W dzisiejszą uroczystość Wniebowzięcia Najświętszej Maryi Panny święty i wierny lud Boży z radością wyraża swoją cześć dla Matki Dziewicy. Czyni to podczas wspólnej liturgii, a także poprzez tysiące rozmaitych form pobożności; i w ten sposób spełnia się proroctwo samej Maryi: «błogosławić mnie będą (...) wszystkie pokolenia» (Łk 1, 48). Bowiem Pan wywyższył swoją pokorną Służebnicę. Wzięcie do nieba z duszą i ciałem jest Bożym przywilejem, przyznanym Świętej Matce Boga ze względu na Jej szczególne zjednoczenie z Jezusem.
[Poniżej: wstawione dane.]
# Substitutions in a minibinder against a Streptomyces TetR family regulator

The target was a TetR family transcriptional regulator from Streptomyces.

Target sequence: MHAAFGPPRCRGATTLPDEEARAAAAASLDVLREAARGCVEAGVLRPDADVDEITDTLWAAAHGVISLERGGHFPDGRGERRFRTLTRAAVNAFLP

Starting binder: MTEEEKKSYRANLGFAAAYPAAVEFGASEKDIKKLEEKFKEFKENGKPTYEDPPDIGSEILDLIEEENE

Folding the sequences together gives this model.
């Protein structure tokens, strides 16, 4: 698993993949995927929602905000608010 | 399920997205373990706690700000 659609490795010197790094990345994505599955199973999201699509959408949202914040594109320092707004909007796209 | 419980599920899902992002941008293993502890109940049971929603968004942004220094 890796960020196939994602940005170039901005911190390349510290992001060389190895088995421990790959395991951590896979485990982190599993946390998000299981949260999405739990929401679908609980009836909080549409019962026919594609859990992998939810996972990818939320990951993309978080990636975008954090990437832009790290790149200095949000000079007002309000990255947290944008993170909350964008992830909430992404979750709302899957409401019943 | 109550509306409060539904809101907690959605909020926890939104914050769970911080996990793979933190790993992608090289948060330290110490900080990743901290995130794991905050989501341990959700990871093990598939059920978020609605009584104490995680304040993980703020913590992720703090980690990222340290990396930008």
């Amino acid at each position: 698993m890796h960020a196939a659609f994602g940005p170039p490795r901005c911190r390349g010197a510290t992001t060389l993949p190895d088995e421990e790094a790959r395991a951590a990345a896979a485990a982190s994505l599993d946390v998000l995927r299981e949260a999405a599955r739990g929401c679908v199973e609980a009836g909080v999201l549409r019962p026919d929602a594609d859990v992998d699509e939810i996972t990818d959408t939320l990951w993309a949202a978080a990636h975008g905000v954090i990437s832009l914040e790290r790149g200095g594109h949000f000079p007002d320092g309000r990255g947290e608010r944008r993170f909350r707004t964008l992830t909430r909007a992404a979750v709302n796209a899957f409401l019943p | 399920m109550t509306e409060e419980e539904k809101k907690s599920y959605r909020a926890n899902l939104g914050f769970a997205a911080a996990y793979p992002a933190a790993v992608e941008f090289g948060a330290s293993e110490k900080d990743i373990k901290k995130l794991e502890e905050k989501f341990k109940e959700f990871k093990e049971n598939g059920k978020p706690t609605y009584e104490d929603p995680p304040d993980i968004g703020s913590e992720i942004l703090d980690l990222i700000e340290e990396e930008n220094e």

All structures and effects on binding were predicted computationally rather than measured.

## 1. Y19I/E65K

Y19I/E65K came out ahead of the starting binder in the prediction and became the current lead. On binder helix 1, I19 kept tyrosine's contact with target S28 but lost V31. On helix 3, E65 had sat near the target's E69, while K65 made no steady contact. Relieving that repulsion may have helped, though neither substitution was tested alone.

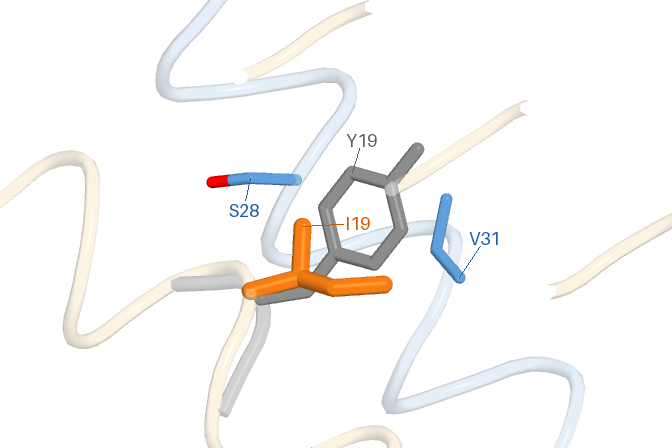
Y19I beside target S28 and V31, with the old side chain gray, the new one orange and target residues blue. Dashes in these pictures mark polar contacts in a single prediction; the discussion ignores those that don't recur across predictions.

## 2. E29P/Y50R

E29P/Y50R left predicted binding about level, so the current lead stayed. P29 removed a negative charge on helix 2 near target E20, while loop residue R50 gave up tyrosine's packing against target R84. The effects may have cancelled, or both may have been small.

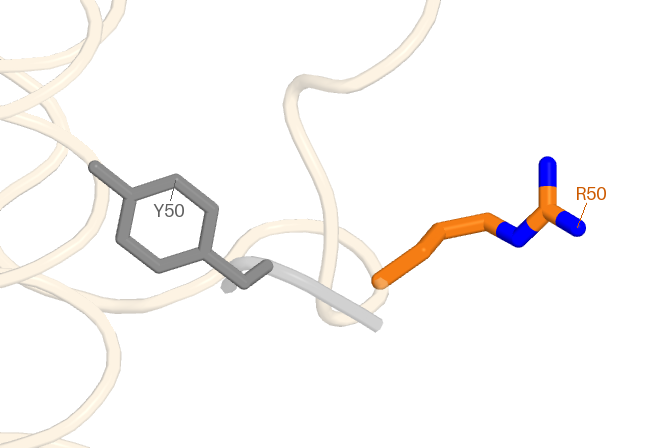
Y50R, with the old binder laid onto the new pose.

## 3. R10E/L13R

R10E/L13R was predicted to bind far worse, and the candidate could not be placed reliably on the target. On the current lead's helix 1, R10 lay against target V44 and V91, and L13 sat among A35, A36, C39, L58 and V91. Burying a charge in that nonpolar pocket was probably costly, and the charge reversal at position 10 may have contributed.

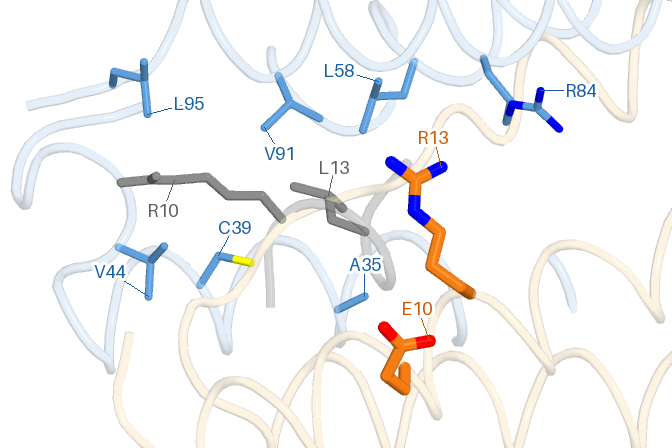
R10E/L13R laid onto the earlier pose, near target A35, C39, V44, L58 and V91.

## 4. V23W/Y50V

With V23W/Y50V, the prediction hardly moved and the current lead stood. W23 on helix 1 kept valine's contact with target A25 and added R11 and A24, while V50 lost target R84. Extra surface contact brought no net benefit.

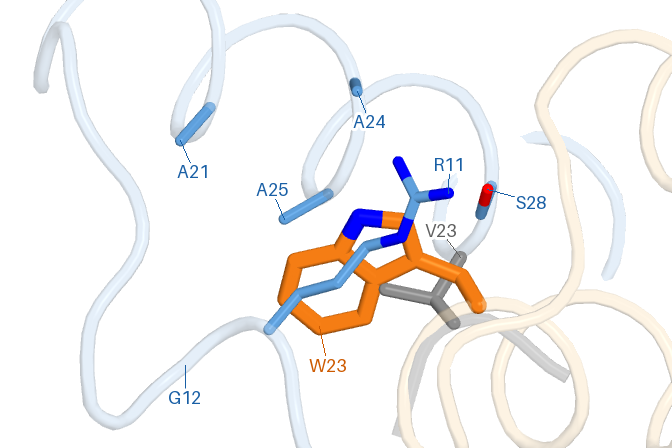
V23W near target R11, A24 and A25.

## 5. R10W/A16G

Jest to zjednoczenie cielesne i duchowe, które rozpoczęło się od zwiastowania, a dojrzewało przez całe życie Maryi, przez Jej szczególny udział w tajemnicy Syna. Maryja zawsze chodziła z Synem — chodziła za Jezusem, dlatego mówimy, że była pierwszą uczennicą.
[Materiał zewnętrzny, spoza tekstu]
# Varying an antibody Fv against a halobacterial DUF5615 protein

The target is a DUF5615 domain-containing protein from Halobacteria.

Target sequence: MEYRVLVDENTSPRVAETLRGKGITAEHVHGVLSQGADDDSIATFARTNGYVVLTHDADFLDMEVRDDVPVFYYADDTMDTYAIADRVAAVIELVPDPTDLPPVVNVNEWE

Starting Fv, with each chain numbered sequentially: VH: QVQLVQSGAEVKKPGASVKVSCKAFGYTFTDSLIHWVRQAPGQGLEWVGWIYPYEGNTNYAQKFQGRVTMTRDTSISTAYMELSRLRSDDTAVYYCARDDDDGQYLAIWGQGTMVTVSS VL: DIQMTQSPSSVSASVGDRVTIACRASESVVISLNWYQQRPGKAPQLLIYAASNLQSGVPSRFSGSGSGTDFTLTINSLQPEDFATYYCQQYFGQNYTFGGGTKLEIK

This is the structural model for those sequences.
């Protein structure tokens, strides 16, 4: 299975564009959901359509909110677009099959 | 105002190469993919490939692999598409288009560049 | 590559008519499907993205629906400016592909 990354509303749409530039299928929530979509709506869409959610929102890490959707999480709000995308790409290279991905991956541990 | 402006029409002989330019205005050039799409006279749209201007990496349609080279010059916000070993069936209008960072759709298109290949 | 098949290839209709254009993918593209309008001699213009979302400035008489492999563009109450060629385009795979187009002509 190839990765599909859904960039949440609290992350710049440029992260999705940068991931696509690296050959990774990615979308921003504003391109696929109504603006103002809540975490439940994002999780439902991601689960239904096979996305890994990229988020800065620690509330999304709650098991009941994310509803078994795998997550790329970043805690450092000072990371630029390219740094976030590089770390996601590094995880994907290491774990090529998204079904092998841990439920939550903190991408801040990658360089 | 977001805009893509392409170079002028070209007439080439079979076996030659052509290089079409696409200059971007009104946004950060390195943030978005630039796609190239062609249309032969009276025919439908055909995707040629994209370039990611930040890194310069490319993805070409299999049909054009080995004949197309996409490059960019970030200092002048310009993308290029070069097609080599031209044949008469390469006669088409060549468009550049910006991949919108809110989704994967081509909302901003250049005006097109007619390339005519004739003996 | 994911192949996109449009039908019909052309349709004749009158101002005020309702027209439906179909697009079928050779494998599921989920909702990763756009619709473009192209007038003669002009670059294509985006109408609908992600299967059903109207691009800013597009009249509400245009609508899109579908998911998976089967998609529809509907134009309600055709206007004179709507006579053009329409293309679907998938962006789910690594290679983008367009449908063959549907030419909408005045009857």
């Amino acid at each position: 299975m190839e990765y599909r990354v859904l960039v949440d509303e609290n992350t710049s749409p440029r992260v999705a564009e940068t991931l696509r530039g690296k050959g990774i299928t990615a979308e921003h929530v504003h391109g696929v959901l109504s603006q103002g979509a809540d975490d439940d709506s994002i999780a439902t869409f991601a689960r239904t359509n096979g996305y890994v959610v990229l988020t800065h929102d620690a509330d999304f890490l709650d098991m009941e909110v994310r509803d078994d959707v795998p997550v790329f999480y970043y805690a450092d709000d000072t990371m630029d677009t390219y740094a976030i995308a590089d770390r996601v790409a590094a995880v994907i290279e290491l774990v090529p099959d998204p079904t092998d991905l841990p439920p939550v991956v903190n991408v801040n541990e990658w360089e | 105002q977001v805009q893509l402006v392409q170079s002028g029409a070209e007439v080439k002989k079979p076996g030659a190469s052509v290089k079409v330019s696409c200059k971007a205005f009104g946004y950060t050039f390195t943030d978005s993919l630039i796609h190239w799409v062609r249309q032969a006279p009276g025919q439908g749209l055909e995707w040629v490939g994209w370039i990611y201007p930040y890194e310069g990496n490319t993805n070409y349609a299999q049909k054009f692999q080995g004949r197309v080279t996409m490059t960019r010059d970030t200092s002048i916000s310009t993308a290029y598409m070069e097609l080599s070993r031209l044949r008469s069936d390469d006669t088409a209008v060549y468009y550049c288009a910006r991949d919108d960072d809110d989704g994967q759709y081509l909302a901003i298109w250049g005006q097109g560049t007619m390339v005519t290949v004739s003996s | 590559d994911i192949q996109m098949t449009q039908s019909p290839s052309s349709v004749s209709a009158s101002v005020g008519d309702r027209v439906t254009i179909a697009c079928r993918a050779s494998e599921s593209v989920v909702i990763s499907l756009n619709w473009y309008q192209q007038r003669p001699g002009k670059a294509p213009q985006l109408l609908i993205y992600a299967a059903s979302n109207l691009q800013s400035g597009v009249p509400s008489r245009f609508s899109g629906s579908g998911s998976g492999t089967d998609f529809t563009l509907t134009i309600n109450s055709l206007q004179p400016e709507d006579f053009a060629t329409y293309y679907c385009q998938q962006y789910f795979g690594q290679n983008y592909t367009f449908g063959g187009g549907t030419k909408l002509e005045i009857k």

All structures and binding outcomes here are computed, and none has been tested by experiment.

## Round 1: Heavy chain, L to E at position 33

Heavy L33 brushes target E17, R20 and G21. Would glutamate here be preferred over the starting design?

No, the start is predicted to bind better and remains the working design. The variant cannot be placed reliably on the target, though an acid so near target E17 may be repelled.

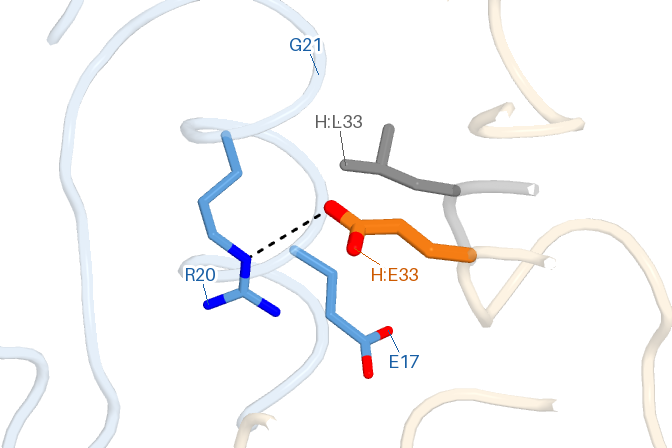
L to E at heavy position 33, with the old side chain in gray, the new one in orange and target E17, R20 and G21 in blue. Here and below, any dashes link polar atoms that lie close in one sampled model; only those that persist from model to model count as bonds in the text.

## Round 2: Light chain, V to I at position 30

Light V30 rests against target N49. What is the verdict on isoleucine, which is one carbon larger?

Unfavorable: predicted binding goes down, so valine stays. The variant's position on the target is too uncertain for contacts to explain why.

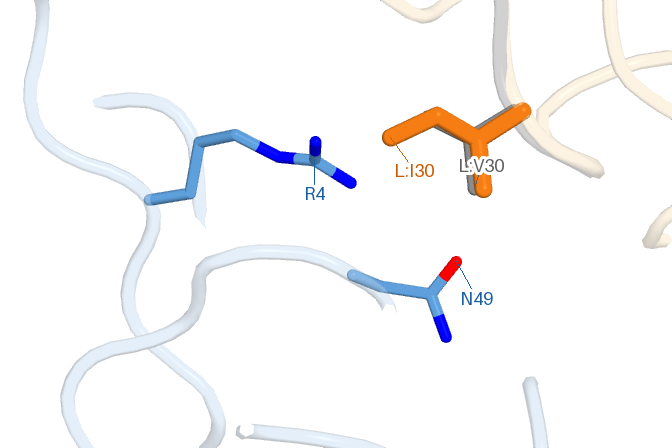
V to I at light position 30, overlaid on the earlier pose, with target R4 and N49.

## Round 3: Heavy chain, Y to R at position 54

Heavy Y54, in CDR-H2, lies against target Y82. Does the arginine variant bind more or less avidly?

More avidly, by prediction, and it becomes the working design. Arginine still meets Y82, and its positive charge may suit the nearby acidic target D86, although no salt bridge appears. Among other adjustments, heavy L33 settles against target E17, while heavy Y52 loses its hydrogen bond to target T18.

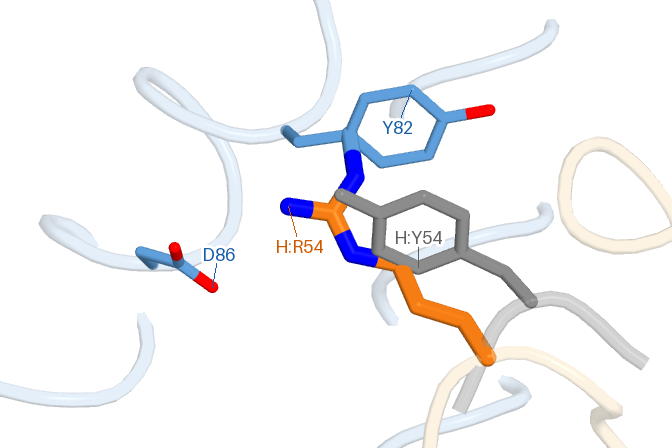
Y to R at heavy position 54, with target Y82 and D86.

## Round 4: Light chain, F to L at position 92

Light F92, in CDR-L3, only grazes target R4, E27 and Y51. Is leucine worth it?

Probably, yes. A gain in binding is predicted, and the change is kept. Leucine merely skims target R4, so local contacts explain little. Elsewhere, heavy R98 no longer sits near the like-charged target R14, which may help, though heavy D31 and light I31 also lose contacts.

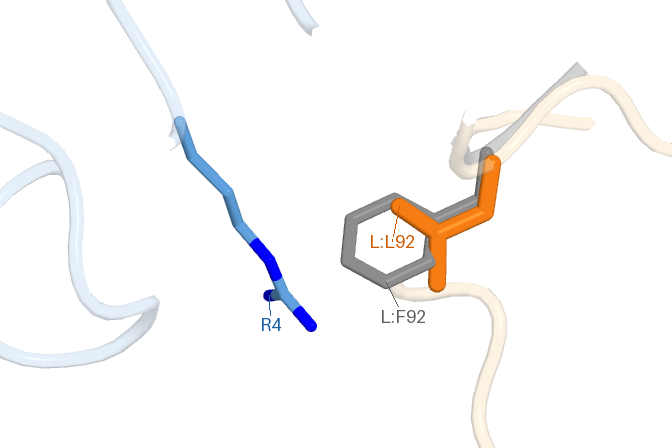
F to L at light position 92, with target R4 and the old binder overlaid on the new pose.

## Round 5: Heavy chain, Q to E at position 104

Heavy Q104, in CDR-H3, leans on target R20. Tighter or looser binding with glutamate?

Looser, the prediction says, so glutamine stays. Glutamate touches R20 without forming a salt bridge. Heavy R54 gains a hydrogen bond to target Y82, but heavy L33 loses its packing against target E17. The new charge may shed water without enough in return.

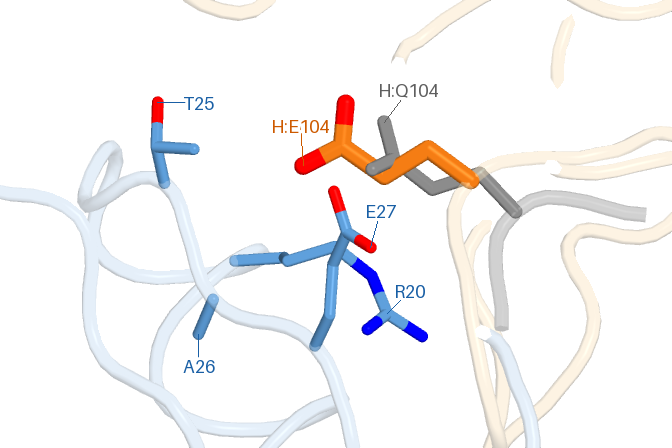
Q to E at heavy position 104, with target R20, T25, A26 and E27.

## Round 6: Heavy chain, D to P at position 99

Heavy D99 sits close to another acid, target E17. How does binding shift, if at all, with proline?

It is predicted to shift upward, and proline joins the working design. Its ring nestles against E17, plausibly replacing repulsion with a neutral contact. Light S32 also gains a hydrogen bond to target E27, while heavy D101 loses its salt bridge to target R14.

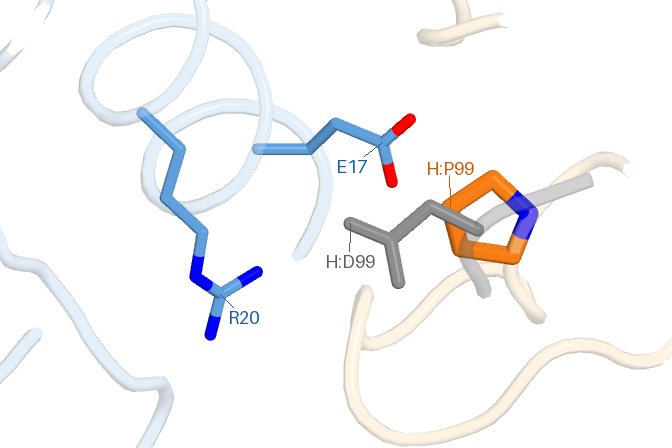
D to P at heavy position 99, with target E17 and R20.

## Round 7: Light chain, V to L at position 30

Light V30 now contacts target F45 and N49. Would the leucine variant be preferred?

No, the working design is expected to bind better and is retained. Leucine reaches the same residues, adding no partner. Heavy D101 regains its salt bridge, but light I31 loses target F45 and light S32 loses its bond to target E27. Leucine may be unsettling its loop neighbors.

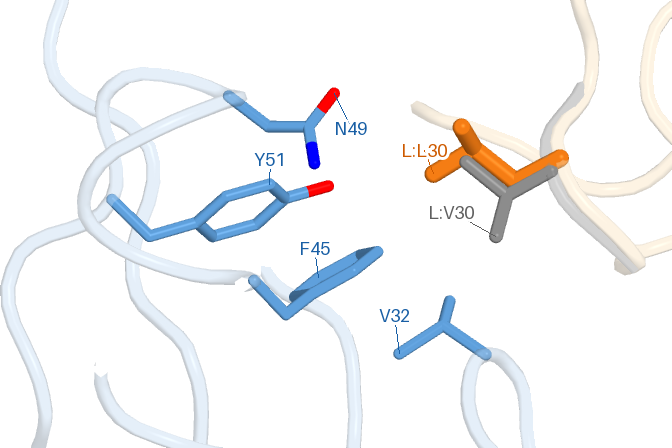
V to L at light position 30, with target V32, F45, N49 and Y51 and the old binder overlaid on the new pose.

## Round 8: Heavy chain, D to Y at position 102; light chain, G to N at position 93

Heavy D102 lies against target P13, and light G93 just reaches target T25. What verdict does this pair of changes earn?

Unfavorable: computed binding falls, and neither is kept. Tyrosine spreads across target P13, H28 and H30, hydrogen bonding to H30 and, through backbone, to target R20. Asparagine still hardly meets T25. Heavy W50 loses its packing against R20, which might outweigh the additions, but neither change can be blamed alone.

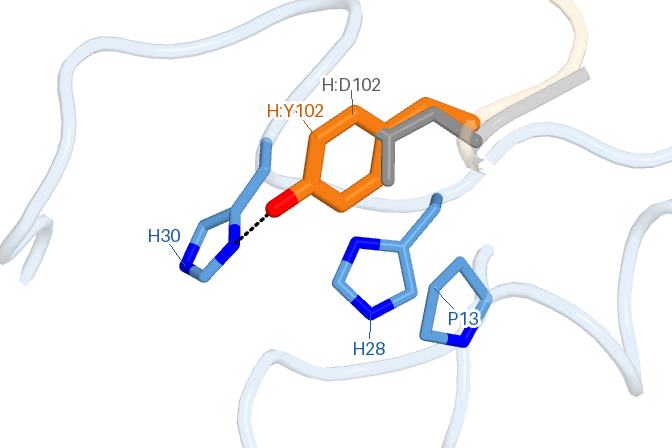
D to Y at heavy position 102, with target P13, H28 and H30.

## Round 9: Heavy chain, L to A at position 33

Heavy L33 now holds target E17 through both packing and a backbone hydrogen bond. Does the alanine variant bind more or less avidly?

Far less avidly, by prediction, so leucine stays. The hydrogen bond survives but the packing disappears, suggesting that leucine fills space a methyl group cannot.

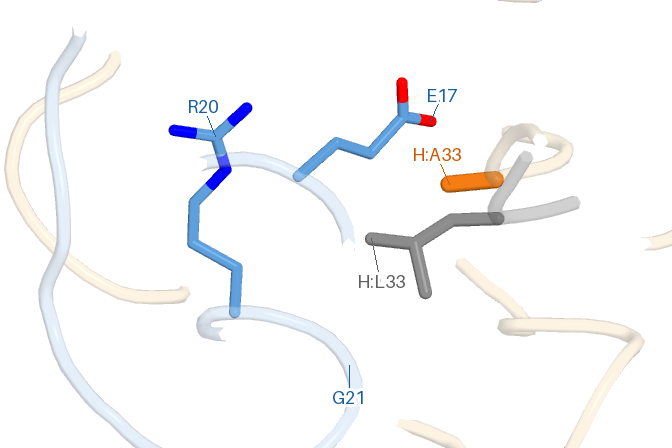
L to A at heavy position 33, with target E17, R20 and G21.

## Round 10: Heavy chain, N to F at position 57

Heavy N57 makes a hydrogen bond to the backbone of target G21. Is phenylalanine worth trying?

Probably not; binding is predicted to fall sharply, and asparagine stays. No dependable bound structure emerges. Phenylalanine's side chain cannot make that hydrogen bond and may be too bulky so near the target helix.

Życie Matki Bożej toczyło się podobnie jak życie przeciętnej kobiety Jej czasów: modliła się, zajmowała rodziną, prowadziła dom, uczęszczała do synagogi... Ale każdą codzienną czynność zawsze wykonywała Ona w całkowitej jedności z Jezusem. A na Kalwarii to zjednoczenie osiągnęło szczyt, w miłości, we współczuciu i w cierpieniu serca. Dlatego Bóg ofiarował Jej pełny udział także w zmartwychwstaniu Jezusa. Ciało Świętej Matki zostało zachowane od zepsucia, podobnie jak ciało Syna.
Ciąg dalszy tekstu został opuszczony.